#### [WHAT THE EXERCISE ASKS]
In the entries that follow, find the line containing "Close-up of F10S" and the line containing "In the variant", then copy exactly everything from the first through the second except the pictures.

#### [SUPPLIED MATERIAL]
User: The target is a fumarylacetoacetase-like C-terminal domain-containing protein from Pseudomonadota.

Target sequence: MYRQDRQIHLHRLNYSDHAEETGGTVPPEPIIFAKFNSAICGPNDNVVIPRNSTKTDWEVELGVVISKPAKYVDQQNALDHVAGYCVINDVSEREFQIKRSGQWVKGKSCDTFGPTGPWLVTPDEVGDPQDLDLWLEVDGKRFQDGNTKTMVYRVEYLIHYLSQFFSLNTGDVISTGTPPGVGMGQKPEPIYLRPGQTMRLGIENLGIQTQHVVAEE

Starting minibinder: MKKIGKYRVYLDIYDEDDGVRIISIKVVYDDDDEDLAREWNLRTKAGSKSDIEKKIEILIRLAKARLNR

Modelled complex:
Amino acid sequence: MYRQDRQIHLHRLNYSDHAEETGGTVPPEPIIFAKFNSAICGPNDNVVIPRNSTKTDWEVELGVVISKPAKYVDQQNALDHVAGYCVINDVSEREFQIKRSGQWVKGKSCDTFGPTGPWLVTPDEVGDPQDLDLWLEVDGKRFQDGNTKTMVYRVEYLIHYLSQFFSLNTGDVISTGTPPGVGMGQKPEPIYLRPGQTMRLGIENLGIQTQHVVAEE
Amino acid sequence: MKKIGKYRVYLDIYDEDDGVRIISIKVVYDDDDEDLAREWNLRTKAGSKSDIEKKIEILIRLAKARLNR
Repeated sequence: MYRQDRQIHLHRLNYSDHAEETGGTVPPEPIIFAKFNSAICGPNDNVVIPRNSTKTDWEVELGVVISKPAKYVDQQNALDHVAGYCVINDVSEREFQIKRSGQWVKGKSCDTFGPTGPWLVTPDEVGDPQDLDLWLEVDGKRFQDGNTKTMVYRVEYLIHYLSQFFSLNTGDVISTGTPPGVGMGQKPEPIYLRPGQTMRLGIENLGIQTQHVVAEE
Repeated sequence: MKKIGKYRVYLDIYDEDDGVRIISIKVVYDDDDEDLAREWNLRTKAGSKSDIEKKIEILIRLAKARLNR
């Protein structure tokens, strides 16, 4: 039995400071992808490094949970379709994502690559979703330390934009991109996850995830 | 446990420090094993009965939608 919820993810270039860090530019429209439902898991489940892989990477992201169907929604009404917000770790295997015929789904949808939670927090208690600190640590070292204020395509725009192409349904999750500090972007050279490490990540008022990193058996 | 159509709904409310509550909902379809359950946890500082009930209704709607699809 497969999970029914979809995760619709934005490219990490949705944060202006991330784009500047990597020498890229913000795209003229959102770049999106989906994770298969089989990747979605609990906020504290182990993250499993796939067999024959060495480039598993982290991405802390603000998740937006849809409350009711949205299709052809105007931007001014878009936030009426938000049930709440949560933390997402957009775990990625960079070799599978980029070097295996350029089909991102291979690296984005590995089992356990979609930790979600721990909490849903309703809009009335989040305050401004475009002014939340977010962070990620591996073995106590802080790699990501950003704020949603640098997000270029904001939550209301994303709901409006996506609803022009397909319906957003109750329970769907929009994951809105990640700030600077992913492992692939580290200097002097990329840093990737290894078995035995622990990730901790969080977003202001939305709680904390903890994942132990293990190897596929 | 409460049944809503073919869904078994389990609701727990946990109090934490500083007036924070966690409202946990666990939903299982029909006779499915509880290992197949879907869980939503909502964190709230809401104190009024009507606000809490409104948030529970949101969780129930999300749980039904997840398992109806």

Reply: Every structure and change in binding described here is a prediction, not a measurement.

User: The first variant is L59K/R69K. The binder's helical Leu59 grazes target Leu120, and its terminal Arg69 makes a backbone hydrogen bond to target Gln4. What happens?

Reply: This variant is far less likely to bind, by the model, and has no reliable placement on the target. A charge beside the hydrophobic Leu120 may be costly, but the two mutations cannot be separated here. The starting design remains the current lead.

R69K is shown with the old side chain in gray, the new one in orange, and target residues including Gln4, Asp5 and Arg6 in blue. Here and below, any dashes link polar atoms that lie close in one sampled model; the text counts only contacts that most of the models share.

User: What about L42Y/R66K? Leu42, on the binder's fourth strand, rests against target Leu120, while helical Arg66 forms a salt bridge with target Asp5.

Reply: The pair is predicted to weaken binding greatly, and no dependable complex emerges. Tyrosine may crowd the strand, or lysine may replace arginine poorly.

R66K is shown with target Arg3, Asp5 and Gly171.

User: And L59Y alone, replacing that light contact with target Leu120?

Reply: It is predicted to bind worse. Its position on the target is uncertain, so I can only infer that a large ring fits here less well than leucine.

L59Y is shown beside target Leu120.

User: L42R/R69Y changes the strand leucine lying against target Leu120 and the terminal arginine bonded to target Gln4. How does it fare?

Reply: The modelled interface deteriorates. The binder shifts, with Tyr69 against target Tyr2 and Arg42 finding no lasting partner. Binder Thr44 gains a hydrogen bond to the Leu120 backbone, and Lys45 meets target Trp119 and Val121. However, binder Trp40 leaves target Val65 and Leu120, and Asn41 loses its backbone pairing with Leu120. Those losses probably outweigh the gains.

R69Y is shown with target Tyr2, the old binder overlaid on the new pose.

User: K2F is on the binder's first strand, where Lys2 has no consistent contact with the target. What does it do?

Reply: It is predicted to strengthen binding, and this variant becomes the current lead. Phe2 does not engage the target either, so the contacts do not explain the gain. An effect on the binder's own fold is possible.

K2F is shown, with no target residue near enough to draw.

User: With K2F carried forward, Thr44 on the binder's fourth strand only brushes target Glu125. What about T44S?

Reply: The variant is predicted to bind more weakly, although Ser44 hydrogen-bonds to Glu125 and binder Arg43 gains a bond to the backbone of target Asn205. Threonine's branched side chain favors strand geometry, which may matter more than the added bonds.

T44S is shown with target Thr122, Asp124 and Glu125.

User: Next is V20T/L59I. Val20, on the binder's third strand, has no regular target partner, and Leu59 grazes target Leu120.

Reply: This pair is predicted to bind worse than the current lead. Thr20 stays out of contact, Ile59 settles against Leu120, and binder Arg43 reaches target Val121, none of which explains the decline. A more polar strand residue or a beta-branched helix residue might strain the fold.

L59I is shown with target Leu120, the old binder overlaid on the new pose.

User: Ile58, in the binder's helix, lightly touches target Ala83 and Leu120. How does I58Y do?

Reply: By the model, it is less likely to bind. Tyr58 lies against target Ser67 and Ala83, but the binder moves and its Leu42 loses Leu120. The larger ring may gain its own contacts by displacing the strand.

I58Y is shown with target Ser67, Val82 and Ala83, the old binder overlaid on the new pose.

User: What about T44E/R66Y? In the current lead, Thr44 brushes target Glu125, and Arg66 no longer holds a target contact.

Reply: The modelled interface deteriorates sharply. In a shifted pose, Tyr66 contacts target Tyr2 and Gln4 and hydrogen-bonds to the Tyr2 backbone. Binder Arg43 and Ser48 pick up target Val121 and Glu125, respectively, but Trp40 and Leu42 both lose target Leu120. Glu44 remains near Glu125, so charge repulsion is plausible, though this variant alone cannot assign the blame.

---

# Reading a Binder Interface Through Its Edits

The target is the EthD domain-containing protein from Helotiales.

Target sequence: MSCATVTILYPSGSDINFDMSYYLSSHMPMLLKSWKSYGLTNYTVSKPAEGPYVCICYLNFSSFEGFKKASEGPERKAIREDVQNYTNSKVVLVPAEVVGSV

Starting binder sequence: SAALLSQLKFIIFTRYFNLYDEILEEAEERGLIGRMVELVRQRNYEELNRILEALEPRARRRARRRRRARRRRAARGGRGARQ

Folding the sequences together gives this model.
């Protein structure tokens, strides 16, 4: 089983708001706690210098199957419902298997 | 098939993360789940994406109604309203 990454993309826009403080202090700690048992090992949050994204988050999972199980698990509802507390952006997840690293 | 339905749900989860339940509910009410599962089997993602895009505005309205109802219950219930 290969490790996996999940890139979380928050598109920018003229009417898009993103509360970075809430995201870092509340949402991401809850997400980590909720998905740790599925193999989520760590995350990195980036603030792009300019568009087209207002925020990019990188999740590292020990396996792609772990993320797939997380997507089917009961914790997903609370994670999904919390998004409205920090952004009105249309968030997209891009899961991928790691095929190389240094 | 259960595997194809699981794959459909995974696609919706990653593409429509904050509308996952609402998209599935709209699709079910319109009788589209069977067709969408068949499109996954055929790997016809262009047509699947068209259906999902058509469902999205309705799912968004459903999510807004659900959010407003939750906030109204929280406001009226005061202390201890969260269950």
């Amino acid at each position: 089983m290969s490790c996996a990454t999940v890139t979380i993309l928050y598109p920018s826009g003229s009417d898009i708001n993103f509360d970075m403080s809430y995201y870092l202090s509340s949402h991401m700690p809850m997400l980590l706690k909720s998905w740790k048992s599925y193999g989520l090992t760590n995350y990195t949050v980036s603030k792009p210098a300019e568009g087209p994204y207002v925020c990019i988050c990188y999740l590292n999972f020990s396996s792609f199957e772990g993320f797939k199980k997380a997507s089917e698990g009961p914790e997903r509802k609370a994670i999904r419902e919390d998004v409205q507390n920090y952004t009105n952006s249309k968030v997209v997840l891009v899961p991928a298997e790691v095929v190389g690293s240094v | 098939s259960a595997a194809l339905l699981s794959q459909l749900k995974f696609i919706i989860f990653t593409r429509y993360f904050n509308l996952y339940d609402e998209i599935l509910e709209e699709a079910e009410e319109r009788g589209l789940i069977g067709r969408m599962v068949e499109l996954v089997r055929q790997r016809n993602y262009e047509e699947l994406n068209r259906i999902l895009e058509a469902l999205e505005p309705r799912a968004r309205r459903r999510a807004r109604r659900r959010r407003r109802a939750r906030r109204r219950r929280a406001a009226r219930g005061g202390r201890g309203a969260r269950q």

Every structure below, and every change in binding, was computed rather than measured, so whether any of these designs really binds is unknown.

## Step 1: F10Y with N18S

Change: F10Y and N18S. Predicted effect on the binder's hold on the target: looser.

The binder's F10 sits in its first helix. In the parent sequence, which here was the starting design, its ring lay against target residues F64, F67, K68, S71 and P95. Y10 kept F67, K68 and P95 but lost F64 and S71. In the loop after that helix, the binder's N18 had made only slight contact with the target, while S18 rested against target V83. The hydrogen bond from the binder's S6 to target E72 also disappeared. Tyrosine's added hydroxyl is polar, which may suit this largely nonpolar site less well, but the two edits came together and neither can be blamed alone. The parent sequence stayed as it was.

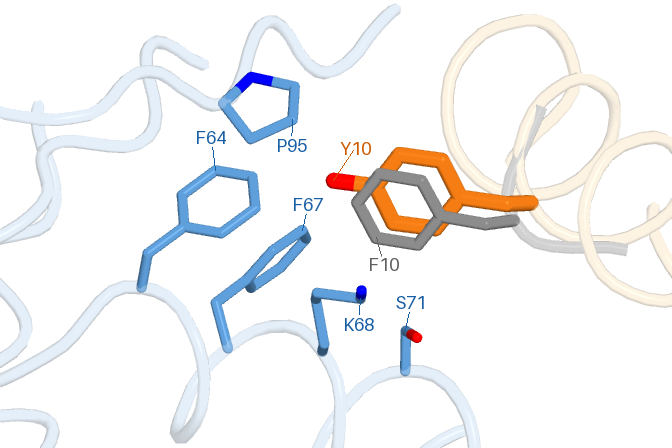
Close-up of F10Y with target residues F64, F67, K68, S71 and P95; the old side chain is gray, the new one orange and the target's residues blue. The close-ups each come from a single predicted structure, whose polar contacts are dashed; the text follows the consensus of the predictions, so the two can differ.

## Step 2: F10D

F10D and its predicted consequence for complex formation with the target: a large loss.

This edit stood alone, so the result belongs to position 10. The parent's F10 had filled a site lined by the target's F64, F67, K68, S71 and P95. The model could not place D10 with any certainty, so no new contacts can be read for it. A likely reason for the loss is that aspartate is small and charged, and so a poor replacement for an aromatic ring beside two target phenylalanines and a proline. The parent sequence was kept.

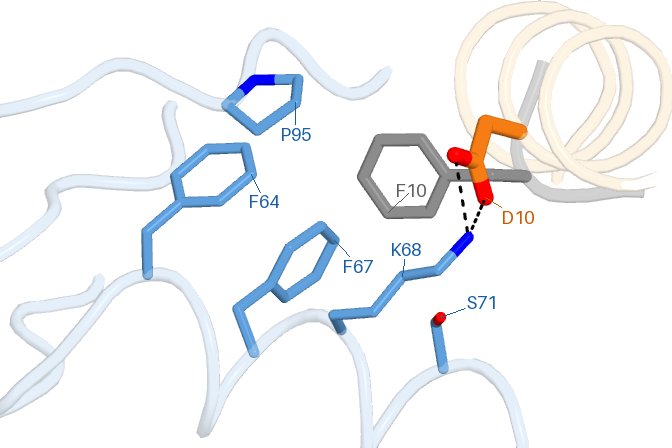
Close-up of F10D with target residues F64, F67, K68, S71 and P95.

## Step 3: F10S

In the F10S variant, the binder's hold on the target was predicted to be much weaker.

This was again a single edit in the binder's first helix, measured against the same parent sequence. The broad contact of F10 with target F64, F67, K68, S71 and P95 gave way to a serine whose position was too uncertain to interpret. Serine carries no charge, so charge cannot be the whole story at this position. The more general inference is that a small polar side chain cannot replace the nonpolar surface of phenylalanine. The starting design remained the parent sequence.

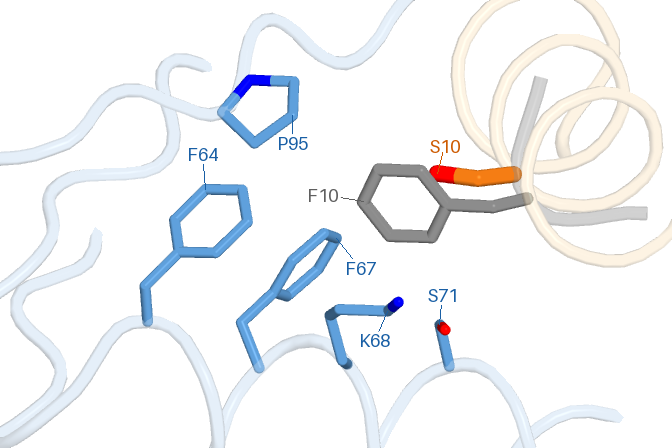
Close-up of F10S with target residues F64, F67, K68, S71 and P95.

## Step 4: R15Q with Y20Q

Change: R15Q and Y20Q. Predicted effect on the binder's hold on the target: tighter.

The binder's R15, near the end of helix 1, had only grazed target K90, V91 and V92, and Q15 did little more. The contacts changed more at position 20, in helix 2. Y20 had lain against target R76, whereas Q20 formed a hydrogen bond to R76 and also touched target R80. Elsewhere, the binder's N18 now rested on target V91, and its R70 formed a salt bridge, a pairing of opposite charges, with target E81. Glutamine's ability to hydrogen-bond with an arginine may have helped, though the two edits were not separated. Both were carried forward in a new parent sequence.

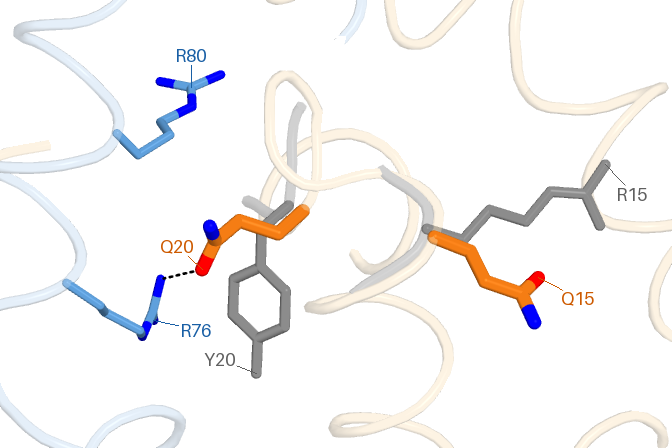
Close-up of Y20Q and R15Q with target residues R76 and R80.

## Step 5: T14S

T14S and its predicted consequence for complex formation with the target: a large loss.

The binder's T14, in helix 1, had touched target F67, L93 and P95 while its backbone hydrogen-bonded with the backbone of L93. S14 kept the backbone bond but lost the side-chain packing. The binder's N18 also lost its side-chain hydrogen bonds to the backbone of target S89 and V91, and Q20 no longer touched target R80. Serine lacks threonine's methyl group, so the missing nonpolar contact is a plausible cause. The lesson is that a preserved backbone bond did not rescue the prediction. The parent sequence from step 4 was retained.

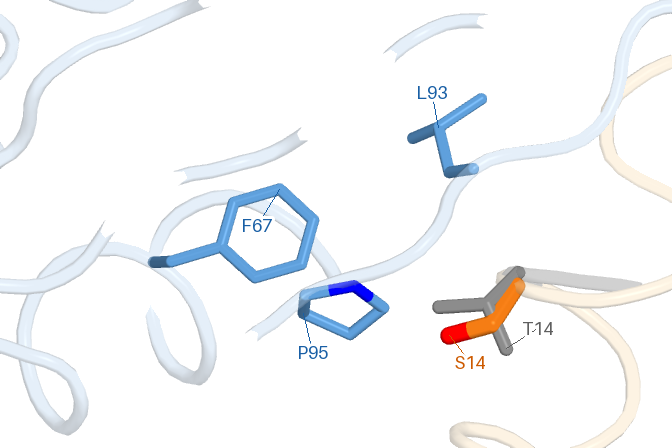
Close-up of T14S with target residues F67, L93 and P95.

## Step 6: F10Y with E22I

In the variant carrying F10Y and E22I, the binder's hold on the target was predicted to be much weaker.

#### [RESPONSE]
Close-up of F10S with target residues F64, F67, K68, S71 and P95.

## Step 4: R15Q with Y20Q

Change: R15Q and Y20Q. Predicted effect on the binder's hold on the target: tighter.

The binder's R15, near the end of helix 1, had only grazed target K90, V91 and V92, and Q15 did little more. The contacts changed more at position 20, in helix 2. Y20 had lain against target R76, whereas Q20 formed a hydrogen bond to R76 and also touched target R80. Elsewhere, the binder's N18 now rested on target V91, and its R70 formed a salt bridge, a pairing of opposite charges, with target E81. Glutamine's ability to hydrogen-bond with an arginine may have helped, though the two edits were not separated. Both were carried forward in a new parent sequence.

Close-up of Y20Q and R15Q with target residues R76 and R80.

## Step 5: T14S

T14S and its predicted consequence for complex formation with the target: a large loss.

The binder's T14, in helix 1, had touched target F67, L93 and P95 while its backbone hydrogen-bonded with the backbone of L93. S14 kept the backbone bond but lost the side-chain packing. The binder's N18 also lost its side-chain hydrogen bonds to the backbone of target S89 and V91, and Q20 no longer touched target R80. Serine lacks threonine's methyl group, so the missing nonpolar contact is a plausible cause. The lesson is that a preserved backbone bond did not rescue the prediction. The parent sequence from step 4 was retained.

Close-up of T14S with target residues F67, L93 and P95.

## Step 6: F10Y with E22I

In the variant carrying F10Y and E22I, the binder's hold on the target was predicted to be much weaker.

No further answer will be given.